Because there's no structure to receive it.
So he suggested something to Gautam Adani: create a small concern where retired people could work. Enough to pass on what they know. To inform the next generation.
He thinks they opened something along those lines. But the thought stayed with him.
Experience isn't something you accumulate for yourself. It's something you pass on.
That belief explains why he didn't retire into silence. Why he stayed available. Why he still shows up when called.
Because disengagement felt wrong.
Friday Evening to Monday Morning
There was a period when his wife was in the UK for six or seven months.
He stayed in India with his father.
And every Friday evening, he would go into his room. Watch television. Watch movies. Listen to music. Be alone with his thoughts.
And he wouldn't come out until Monday morning.
His father would call to him. "Come out. Come out. How are you doing?"
He was fine. Comfortable, actually. Just... present with himself.
This detail matters because it shows what most people spend their lives avoiding: the ability to be alone without discomfort.
The silence didn't need filling. Productivity didn't need proving. Just existence. Quiet. Restful.

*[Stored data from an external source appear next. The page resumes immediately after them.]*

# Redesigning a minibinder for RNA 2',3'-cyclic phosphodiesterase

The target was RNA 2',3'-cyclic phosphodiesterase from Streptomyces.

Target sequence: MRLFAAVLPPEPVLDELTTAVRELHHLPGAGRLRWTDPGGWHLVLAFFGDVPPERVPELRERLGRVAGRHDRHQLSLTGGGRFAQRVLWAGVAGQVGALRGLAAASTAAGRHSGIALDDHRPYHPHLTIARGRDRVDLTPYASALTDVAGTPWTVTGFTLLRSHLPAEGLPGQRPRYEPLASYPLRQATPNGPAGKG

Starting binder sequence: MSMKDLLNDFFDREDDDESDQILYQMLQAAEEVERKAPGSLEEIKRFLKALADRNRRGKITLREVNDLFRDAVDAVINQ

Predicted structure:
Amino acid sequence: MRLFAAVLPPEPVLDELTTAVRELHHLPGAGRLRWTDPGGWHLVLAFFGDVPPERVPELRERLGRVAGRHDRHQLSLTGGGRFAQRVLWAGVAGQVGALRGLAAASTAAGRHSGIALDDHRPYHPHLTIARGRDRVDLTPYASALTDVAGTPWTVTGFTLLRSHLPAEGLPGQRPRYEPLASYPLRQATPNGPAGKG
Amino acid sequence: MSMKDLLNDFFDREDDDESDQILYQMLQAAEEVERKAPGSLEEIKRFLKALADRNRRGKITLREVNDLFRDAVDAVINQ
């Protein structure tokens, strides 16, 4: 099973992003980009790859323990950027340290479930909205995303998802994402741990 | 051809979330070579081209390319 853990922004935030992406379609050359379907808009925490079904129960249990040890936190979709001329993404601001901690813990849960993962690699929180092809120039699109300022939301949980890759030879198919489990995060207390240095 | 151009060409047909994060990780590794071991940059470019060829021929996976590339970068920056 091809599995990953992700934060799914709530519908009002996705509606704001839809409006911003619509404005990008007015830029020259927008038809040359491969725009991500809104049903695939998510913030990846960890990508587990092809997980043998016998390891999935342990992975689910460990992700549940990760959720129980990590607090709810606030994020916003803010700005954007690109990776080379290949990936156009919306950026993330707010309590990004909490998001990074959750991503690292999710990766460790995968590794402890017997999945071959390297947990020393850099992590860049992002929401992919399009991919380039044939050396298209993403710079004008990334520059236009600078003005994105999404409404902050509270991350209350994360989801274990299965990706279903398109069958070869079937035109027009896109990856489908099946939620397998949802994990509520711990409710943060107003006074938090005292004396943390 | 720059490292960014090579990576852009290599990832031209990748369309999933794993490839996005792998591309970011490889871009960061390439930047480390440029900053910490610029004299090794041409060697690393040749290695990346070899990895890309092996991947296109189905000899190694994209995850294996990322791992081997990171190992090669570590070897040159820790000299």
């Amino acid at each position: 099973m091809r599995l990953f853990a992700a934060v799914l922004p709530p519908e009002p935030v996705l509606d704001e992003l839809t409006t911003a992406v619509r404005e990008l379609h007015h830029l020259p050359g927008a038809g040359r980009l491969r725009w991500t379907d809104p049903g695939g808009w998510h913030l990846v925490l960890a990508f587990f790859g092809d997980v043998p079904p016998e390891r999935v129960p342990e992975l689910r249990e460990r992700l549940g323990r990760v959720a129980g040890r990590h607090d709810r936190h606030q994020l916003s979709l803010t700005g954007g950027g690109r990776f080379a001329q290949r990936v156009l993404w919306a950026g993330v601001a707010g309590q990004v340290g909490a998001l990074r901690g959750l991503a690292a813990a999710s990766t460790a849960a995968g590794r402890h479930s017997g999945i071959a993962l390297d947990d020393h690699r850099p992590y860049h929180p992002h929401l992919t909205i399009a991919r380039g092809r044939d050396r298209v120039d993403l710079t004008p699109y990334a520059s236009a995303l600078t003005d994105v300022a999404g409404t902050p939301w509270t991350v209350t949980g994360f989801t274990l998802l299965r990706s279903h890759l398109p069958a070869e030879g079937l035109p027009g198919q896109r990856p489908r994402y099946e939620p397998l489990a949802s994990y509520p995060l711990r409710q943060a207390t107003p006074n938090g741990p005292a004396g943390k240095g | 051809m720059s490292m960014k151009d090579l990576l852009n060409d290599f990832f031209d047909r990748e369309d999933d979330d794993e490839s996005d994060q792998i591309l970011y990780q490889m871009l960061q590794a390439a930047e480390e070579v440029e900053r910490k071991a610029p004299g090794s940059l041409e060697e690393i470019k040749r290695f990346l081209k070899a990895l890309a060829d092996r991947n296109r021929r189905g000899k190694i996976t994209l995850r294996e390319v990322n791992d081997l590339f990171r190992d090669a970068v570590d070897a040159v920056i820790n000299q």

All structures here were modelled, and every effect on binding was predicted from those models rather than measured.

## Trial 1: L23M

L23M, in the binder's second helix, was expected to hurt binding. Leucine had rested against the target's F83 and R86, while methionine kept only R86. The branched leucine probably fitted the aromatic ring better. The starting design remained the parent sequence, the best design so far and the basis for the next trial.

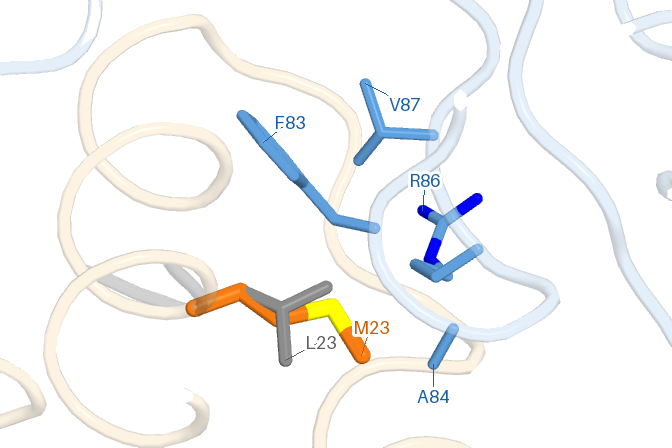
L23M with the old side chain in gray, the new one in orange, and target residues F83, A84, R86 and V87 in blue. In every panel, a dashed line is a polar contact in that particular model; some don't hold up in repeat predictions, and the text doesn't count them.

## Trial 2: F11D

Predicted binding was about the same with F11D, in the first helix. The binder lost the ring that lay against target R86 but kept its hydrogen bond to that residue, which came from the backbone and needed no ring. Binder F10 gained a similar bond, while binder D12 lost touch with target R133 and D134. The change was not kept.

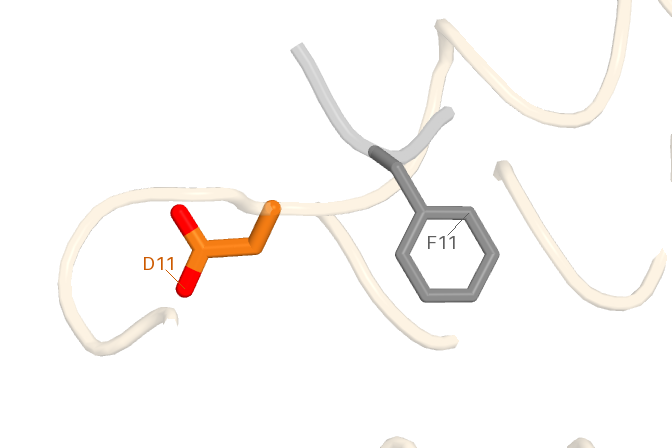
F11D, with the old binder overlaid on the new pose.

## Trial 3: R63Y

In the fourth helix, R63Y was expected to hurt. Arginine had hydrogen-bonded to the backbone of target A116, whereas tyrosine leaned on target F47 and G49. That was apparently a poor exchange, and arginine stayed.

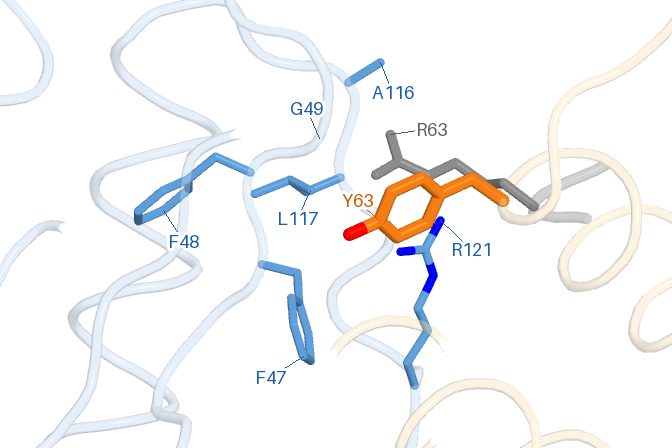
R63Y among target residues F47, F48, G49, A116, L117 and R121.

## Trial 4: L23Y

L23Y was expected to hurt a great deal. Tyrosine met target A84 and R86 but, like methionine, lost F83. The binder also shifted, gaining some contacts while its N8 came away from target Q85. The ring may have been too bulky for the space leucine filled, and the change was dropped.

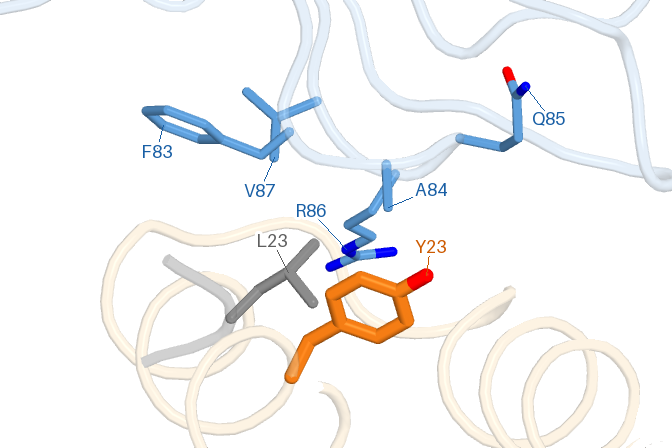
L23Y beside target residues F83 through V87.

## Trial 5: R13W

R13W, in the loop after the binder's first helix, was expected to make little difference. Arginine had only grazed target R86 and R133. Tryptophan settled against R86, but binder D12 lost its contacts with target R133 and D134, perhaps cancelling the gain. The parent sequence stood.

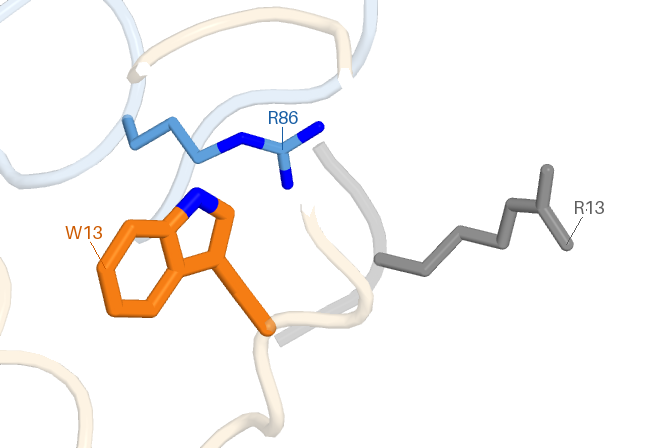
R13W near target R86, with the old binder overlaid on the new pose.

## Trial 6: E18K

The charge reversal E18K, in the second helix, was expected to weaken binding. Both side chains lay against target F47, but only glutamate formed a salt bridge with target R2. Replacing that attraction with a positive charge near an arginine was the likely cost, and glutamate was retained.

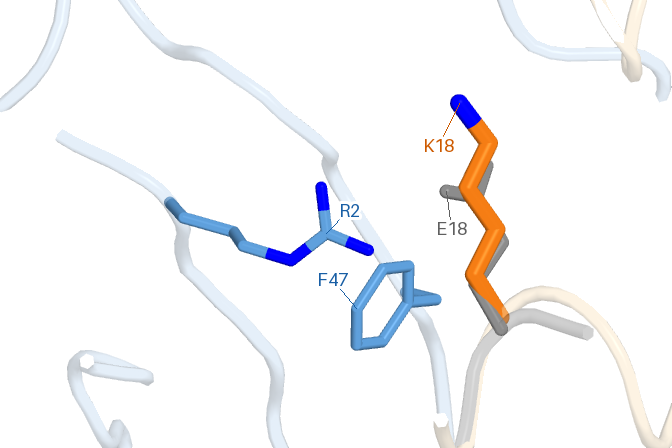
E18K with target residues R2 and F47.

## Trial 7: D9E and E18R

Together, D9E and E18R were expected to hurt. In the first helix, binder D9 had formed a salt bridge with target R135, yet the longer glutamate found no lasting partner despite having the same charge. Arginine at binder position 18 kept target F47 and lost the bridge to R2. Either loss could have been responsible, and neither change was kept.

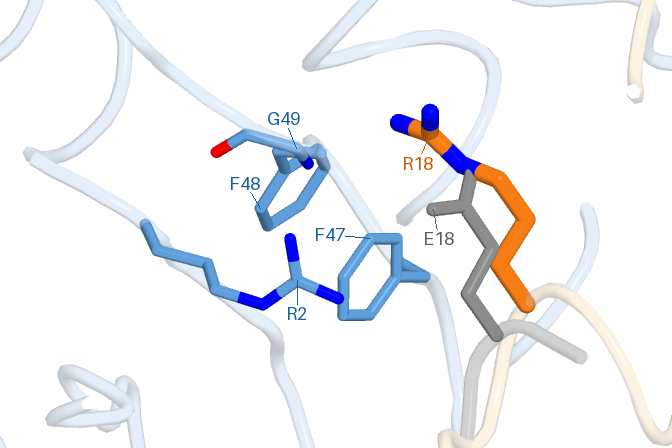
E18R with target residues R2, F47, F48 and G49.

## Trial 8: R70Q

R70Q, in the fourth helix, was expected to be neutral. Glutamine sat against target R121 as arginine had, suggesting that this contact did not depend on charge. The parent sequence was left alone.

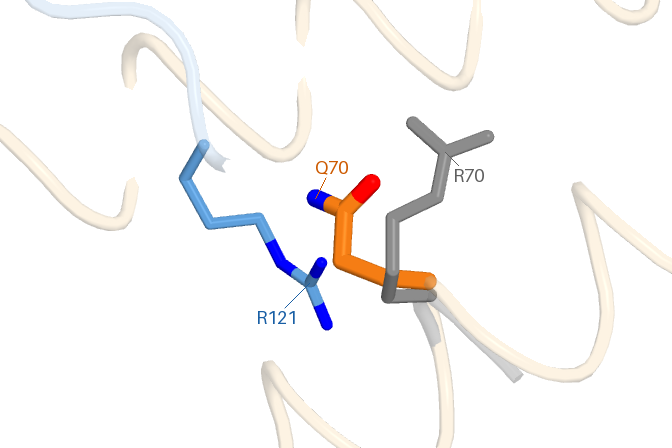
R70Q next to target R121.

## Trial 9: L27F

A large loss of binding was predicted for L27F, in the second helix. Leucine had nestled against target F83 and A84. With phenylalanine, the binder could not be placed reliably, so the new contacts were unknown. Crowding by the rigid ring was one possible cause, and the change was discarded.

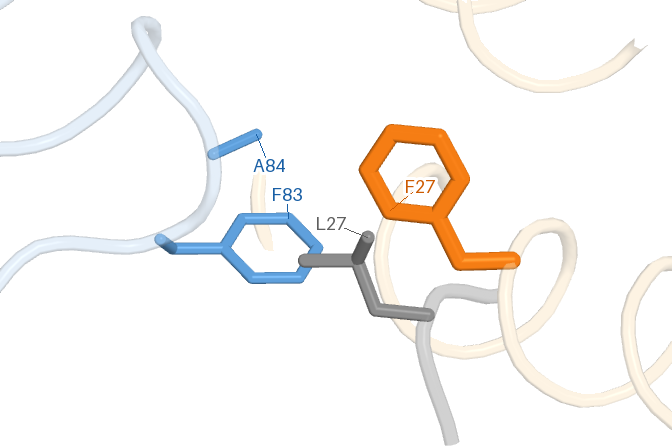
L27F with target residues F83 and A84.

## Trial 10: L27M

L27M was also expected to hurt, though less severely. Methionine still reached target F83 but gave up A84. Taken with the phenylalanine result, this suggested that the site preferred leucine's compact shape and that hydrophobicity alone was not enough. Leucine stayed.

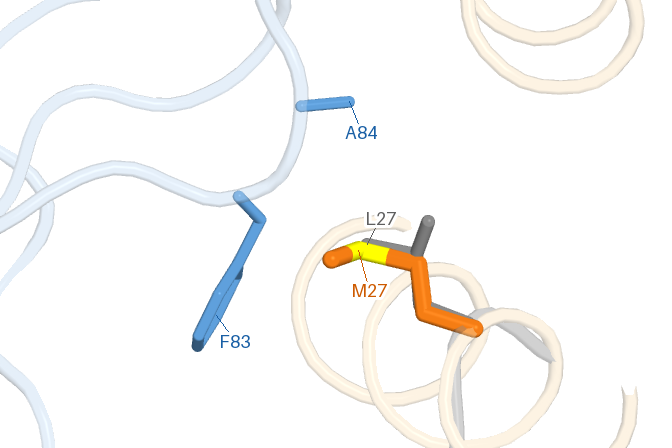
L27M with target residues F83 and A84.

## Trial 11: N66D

That ability—to sit with yourself for an entire weekend and feel no unease—is the sign of a life that has nothing unresolved pressing against it.
What Remains
When you speak to him long enough, something becomes clear.
There is no unfinished urgency in him.
He did his work fully. He tried not to hurt people while doing it. And when he was wrong, he carried the weight himself.
That combination quiets the mind over time.
He doesn't describe peace as happiness. He describes it as absence.
The absence of regret. The absence of unresolved conflict. The absence of people you need to avoid because you wronged them.
Nothing essential is left hanging.
That's why he can live an ordinary life now without discomfort. Television, music, routine, comfort—none of it feels like escape. It feels earned.
And that may be the most important thing this conversation offers.
Just a quiet reassurance.
That a life built carefully, patiently, without cutting corners or people, eventually gives you something no title ever can.
A mind that rests.
Work was done. People were respected. And that, in the end, was enough.
Author's note
Ulhas Dharmadhikari’s story shows what real credibility looks like: choosing to hold technical and ethical lines when shortcuts promised speed, accepting resistance and isolation rather than bending standards that would affect people he would never meet, and leading teams by absorbing blame while giving away credit so mistakes could surface without fear. Those choices required patience, delayed validation, and the willingness to be right slowly instead of convenient immediately. In doing so, he did not just complete projects or rebuild towns. He built environments where responsibility was shared, integrity was operational, and experience was passed forward. It is a reminder that credibility is not formed in titles or outcomes, but in the quiet decisions that determine how work touches human lives long after the builder steps away.